Koppel was referring to Vanna White, the beautiful and extraordinarily popular young lady on the television game show Wheel of Fortune. Vanna White is something of a phenomenon on television. As far as her work goes, it is simple. She stands on one side of a large game board which holds blocks representing the letters of words the contestants are supposed to guess. As they guess correctly, Vanna walks across the platform turning the blocks around to reveal the letters. When she gets to the other side she claps her hands. It is simple work, but Vanna seems to like it. No, “like” is too mild a term, as Koppel notes. Vanna “thrills, rejoices, adores everything she sees.” People respond to her so well that books about her have appeared in bookstores, and she is well up on that magical but elusive list of the most admired people in America.
But here is the interesting thing. Until recently Vanna never said a word on Wheel of Fortune, and Koppel asked how a person who says nothing and who is therefore basically unknown to us can be so popular. That is just the point, he answered. Since we do not know what Vanna White is actually like, she is whatever you want her to be. “Is she a feminist or every male chauvinist’s dream? She is whatever you want her to be. Sister, lover, daughter, friend, never cross, non-threatening, and non-judgmental to a fault.”1 She is popular because we project our own deep feelings, needs or fantasies onto the television image.

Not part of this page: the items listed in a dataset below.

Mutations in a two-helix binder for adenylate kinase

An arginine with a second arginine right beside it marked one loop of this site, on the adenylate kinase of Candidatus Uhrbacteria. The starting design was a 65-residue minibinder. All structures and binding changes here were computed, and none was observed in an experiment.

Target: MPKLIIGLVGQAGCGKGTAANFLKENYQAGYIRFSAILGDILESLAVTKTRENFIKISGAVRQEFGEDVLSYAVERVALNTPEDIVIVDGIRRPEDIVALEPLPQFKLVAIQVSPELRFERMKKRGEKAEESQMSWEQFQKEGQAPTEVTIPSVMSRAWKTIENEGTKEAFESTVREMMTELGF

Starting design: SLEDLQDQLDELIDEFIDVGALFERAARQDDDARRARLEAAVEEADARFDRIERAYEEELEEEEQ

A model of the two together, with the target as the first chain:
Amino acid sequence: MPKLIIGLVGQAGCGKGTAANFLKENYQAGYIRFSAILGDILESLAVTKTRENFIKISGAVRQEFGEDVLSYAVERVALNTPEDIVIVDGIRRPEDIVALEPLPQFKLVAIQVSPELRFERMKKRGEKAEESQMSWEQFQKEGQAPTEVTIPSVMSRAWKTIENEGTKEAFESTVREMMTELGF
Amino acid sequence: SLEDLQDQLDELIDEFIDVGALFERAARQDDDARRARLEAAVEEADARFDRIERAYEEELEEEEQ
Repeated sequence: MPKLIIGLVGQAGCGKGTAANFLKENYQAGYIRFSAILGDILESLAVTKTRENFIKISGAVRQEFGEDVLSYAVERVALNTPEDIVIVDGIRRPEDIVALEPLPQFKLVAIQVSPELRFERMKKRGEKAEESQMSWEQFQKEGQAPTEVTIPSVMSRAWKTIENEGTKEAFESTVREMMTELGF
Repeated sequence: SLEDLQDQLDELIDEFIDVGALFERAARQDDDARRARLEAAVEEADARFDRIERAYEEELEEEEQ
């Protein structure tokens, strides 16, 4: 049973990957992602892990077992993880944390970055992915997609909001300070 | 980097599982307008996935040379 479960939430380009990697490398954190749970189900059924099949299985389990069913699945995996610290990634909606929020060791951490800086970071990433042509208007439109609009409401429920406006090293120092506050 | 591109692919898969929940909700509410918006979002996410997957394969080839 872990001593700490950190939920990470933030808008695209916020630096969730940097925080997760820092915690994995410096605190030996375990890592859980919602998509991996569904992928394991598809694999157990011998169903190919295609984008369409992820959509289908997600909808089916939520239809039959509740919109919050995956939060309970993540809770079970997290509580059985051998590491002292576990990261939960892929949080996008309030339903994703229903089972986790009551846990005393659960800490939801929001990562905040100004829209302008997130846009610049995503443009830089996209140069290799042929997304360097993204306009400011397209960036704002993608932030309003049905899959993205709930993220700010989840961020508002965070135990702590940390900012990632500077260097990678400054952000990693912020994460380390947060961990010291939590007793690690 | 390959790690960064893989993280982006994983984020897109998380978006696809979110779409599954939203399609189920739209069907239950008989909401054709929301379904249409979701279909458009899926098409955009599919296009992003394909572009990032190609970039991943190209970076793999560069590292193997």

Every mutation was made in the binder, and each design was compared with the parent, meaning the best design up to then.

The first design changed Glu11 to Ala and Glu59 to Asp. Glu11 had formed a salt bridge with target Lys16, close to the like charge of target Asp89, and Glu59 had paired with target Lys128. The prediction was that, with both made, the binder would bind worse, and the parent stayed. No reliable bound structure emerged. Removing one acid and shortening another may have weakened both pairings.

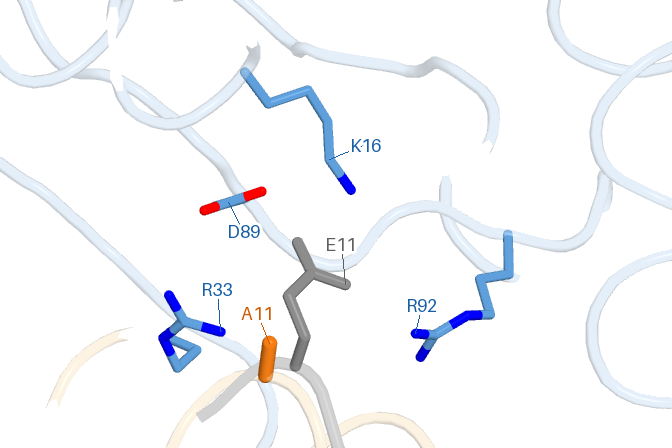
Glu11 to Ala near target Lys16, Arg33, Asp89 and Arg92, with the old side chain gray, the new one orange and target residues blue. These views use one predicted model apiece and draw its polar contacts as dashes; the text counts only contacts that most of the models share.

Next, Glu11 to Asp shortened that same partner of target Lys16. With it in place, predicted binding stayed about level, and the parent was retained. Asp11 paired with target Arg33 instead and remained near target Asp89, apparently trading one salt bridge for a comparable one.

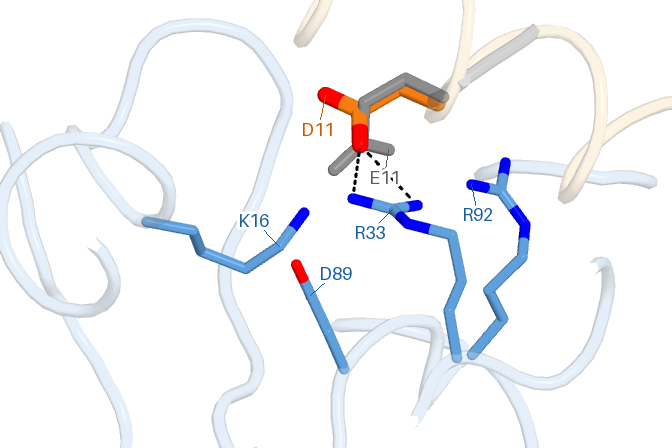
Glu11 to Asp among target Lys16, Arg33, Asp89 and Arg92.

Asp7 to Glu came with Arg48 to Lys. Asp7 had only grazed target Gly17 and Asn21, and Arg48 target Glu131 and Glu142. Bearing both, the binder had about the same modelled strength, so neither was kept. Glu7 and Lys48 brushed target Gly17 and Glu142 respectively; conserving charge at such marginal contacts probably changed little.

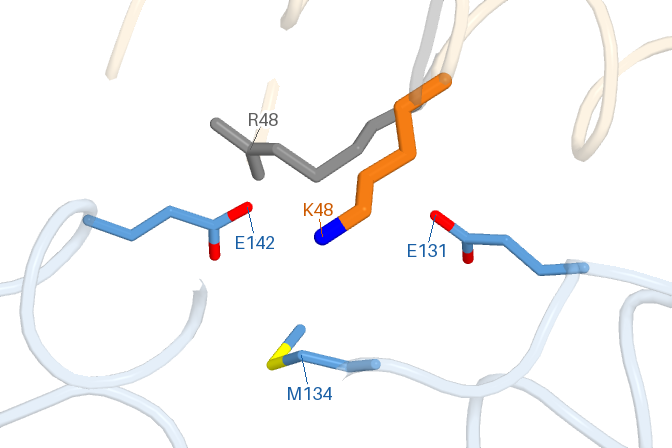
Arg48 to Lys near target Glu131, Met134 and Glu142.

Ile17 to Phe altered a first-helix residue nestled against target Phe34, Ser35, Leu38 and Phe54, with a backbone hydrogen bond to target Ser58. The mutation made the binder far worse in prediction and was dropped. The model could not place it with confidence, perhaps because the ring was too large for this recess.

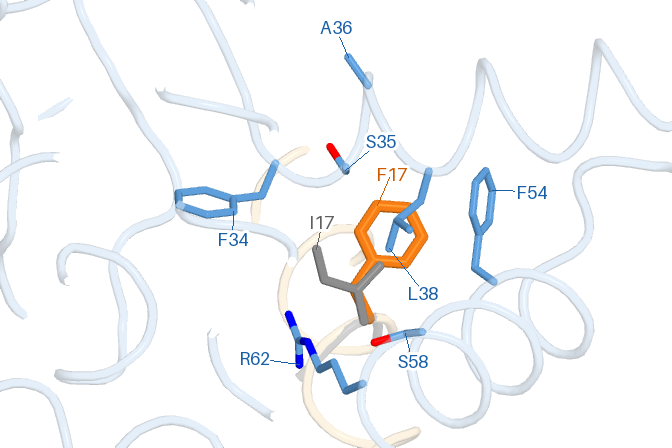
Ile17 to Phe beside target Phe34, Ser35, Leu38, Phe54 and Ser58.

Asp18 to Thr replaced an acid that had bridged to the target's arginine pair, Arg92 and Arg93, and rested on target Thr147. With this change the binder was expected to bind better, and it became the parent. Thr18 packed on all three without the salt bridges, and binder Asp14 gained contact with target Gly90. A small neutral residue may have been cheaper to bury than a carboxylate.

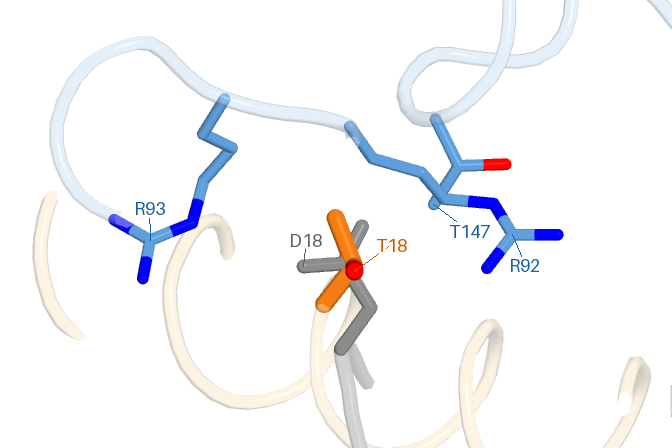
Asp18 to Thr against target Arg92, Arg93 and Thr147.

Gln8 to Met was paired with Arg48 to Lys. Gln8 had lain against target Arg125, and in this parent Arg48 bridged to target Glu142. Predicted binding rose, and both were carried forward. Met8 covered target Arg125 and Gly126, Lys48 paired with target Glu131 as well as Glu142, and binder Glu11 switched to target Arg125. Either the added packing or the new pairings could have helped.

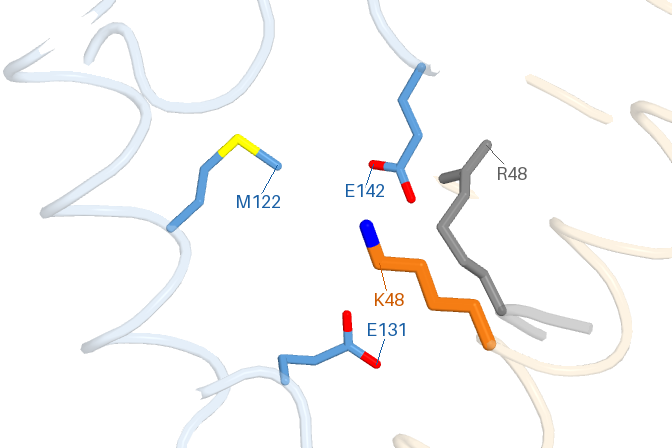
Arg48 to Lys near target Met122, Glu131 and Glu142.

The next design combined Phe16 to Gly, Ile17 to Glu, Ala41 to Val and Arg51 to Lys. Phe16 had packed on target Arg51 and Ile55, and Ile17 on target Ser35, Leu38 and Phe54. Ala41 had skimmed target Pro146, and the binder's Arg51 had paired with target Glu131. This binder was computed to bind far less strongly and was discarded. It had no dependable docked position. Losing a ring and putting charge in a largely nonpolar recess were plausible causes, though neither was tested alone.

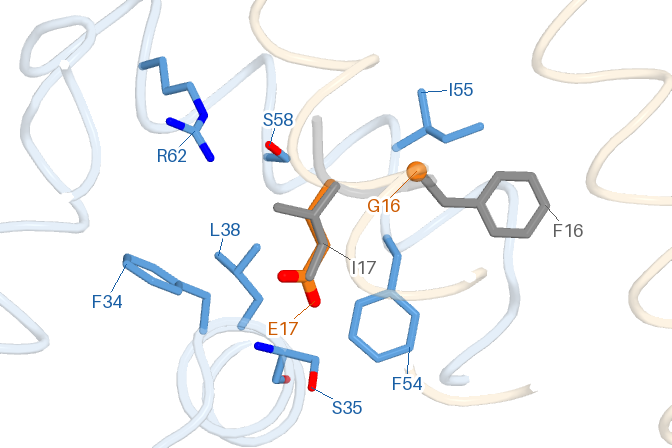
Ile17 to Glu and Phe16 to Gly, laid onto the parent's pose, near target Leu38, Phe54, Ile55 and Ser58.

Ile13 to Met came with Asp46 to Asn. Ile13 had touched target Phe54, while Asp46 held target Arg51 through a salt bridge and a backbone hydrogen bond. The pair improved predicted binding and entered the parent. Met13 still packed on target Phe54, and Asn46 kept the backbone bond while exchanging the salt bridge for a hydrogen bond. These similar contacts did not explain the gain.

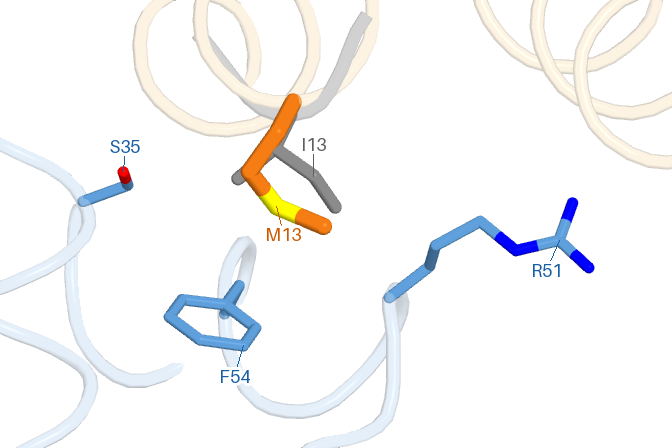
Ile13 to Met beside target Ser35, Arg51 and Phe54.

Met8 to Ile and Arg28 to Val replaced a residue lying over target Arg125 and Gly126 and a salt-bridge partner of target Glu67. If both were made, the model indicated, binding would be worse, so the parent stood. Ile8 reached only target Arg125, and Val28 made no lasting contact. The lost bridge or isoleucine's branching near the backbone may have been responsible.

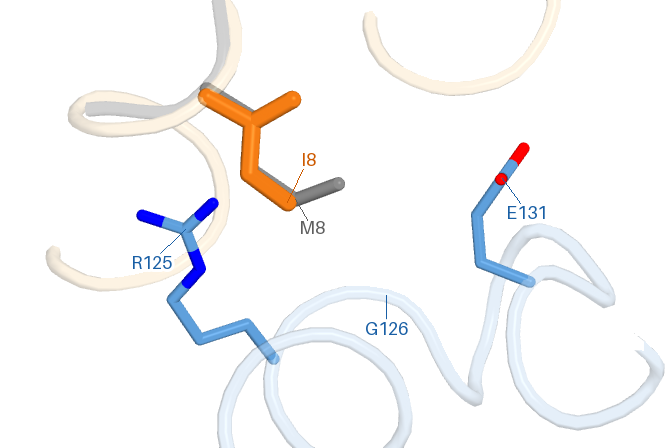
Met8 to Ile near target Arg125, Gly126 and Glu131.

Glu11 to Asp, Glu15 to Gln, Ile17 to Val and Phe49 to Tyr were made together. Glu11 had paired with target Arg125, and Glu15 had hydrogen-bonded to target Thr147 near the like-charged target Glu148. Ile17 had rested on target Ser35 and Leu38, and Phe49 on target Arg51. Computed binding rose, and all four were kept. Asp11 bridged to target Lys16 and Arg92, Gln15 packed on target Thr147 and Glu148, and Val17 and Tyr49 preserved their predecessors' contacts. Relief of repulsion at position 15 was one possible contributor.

Koppel does not care very much about Wheel of Fortune‘s success, of course. He was analyzing our culture. And his point is that Vanna White’s appeal is the very essence of television and that television forms our way of thinking or, to be more accurate, of not thinking. It has been hailed as the great teaching tool, but that is precisely what it does not do, because it seldom presents anything in enough depth for a person actually to think about it. Instead, it presents thirty-second flashes of events and offers images upon which we are invited to project our own vague feelings.
If all we are talking about is game shows and other forms of television entertainment, none of this would matter very much, except for the amount of time our children spend watching these banal, mind-numbing diversions rather than disciplining their minds by serious study. But if television is really conditioning us not to think, as Koppel and I maintain, then television is a serious intellectual, social, and spiritual problem.
1Ted Koppel, “Viewpoints,” Commencement Address, Duke University, May 10, 1987.